Thank you all for the replies. They have been very helpful and I appreciate the time, effort and honesty it took to reply. Huge congratulations to everyone for seeking help and/or getting to a stable place where you are either not consuming substances or are able to use in moderation :tup:. You're an inspiring bunch :hug:.
Will it help you if you acknowledge that alcohol and cannabis are also both drugs?
It's funny this section is Medications & Substances, because I think it's all the same, just varying degrees of "drug", and different levels of social acceptability. I do acknowledge this joeylittle. I haven't been on any medications (anti-depressants or sleeping tablets) for about 6 years. I think I'm better off without them, but this might be why I find self medicating a difficult habit to break if my PTSD or the depression flares up.
I'm glad for you that you found a medication that has helped you.
There are lots of websites that list alternative activities to drinking
Great point ghotiff, I've written this on my to do list. I've just remembered many years ago when I stopped physically self harming, that there was a website I found that listed 100 things to do instead of self harm. I think it's time to make my own list :rolleyes: I have my list of things to comfort me, but maybe I need more distraction and ways to self soothe or relax.
is it a matter of craving alcohol? Or just numbing feelings?

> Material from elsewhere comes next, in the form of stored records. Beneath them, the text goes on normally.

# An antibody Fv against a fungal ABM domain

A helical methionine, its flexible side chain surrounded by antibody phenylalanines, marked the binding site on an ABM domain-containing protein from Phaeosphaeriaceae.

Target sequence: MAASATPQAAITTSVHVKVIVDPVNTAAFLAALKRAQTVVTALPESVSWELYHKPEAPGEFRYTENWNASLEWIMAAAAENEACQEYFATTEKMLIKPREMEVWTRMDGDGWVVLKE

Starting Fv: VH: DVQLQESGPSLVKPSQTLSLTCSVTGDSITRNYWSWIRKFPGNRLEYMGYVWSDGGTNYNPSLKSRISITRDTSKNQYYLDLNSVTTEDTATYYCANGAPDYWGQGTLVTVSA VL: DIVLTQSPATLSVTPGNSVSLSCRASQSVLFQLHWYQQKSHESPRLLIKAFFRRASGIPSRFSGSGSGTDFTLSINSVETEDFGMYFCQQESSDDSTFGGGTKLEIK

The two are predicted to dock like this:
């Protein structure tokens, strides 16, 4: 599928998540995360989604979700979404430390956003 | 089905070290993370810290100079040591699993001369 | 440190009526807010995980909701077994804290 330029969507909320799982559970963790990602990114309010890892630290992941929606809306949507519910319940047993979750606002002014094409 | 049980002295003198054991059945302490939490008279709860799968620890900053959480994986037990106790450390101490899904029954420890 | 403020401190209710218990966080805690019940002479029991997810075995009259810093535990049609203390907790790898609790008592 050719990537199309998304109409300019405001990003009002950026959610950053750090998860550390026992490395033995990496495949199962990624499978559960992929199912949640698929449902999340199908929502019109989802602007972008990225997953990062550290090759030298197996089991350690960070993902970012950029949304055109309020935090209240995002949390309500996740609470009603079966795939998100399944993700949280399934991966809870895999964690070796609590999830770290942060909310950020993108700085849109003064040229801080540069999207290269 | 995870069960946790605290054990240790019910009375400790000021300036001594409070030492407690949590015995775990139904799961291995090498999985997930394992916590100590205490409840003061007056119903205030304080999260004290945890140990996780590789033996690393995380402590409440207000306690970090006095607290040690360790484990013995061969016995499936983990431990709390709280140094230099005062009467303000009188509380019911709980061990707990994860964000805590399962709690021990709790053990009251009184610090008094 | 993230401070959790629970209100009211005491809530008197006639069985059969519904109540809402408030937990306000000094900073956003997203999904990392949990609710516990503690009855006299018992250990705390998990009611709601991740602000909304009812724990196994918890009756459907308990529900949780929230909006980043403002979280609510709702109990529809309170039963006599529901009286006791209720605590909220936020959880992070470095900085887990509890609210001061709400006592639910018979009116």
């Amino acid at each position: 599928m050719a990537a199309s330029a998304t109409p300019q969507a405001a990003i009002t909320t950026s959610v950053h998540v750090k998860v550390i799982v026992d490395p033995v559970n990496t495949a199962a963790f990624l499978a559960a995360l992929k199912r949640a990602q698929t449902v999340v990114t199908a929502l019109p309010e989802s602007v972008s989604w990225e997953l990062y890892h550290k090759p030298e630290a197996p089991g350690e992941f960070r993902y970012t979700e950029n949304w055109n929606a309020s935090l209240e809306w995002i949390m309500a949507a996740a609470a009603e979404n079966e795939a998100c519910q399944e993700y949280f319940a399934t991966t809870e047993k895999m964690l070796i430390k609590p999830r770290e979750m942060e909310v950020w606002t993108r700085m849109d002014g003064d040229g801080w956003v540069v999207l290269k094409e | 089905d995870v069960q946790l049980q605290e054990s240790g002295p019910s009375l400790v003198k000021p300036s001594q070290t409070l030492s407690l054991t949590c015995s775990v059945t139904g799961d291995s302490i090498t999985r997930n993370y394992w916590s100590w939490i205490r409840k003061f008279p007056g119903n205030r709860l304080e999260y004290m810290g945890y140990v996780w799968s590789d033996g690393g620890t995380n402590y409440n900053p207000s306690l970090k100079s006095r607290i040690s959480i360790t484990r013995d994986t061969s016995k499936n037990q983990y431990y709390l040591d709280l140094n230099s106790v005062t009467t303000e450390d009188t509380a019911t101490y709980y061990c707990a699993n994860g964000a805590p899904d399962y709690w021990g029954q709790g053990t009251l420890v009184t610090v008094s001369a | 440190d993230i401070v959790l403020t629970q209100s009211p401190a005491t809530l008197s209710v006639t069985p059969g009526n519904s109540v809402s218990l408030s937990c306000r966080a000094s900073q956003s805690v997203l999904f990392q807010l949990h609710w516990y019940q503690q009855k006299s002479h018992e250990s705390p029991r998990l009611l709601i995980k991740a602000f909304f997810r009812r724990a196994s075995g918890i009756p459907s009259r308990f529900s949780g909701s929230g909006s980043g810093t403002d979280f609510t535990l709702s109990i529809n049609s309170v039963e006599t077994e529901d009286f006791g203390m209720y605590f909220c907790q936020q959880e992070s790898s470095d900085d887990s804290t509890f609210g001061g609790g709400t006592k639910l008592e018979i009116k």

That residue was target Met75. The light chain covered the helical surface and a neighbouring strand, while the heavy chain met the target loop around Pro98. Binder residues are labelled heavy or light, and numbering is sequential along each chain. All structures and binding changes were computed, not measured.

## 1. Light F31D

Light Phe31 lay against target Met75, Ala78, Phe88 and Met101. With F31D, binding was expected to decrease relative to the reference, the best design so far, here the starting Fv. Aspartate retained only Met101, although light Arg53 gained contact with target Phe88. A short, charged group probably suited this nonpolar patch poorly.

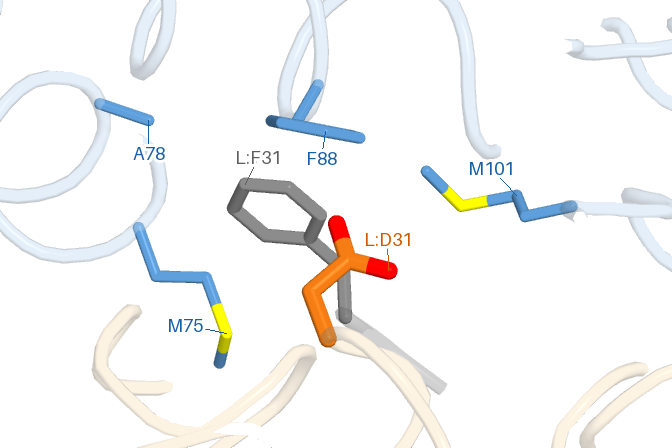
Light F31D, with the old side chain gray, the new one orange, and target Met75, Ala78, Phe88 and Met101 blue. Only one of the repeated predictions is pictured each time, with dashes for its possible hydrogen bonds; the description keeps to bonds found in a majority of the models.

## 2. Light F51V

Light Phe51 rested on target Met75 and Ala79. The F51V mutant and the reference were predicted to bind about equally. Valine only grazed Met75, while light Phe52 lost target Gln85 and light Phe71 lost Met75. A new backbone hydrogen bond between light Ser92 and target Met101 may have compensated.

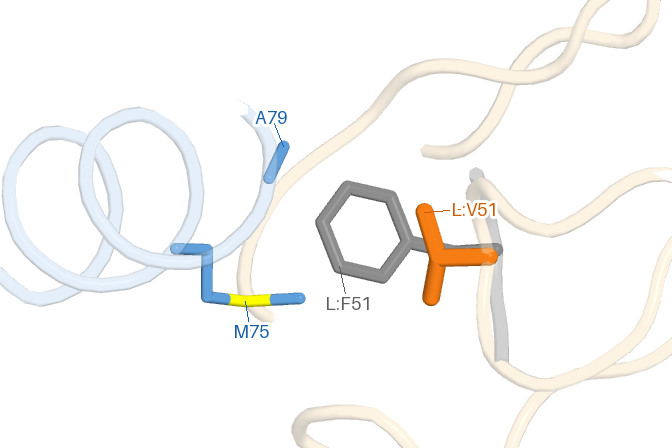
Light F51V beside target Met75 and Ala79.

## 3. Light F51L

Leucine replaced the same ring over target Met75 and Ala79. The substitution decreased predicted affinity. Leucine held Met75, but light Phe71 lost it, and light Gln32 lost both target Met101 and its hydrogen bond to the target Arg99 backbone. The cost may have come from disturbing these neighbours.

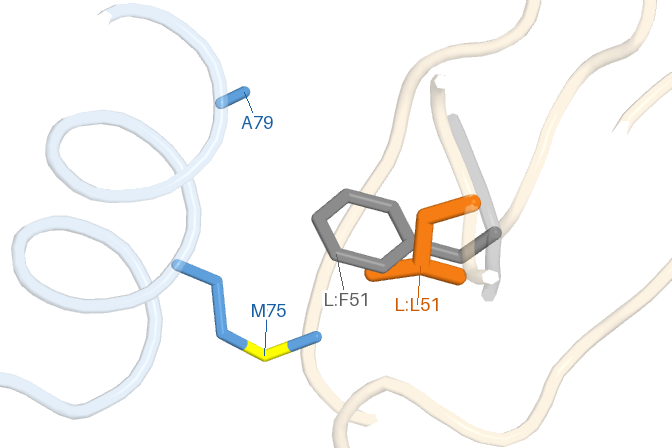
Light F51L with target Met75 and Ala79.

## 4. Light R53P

It's the unbearable feelings Kismet. I realise I want(ed) to stop them, to escape reality and feel something better than what I was feeling. I guess that is probably the route of many people with addictions? I surprised myself that I wanted a drink. I have a whole bottle of Jack Daniels in my hous that has been there for almost a year, and I've not touched it. I could have, but I wrote this thread instead.
I was only drinking to black out the trauma
I don't turn to substances because they only makes things worse, physically,mentally and spiritually even when a person doesn't realize it.
I would agree with both of these imok ^. I haven't had a self-medicating relapse in almost a year. Last summer my stress cup was too full, and I started feeling the need to take my painkillers to get through the day, and then I was drinking JDs or wine - by myself :eek: - at the weekend, to help me sleep and try to forget.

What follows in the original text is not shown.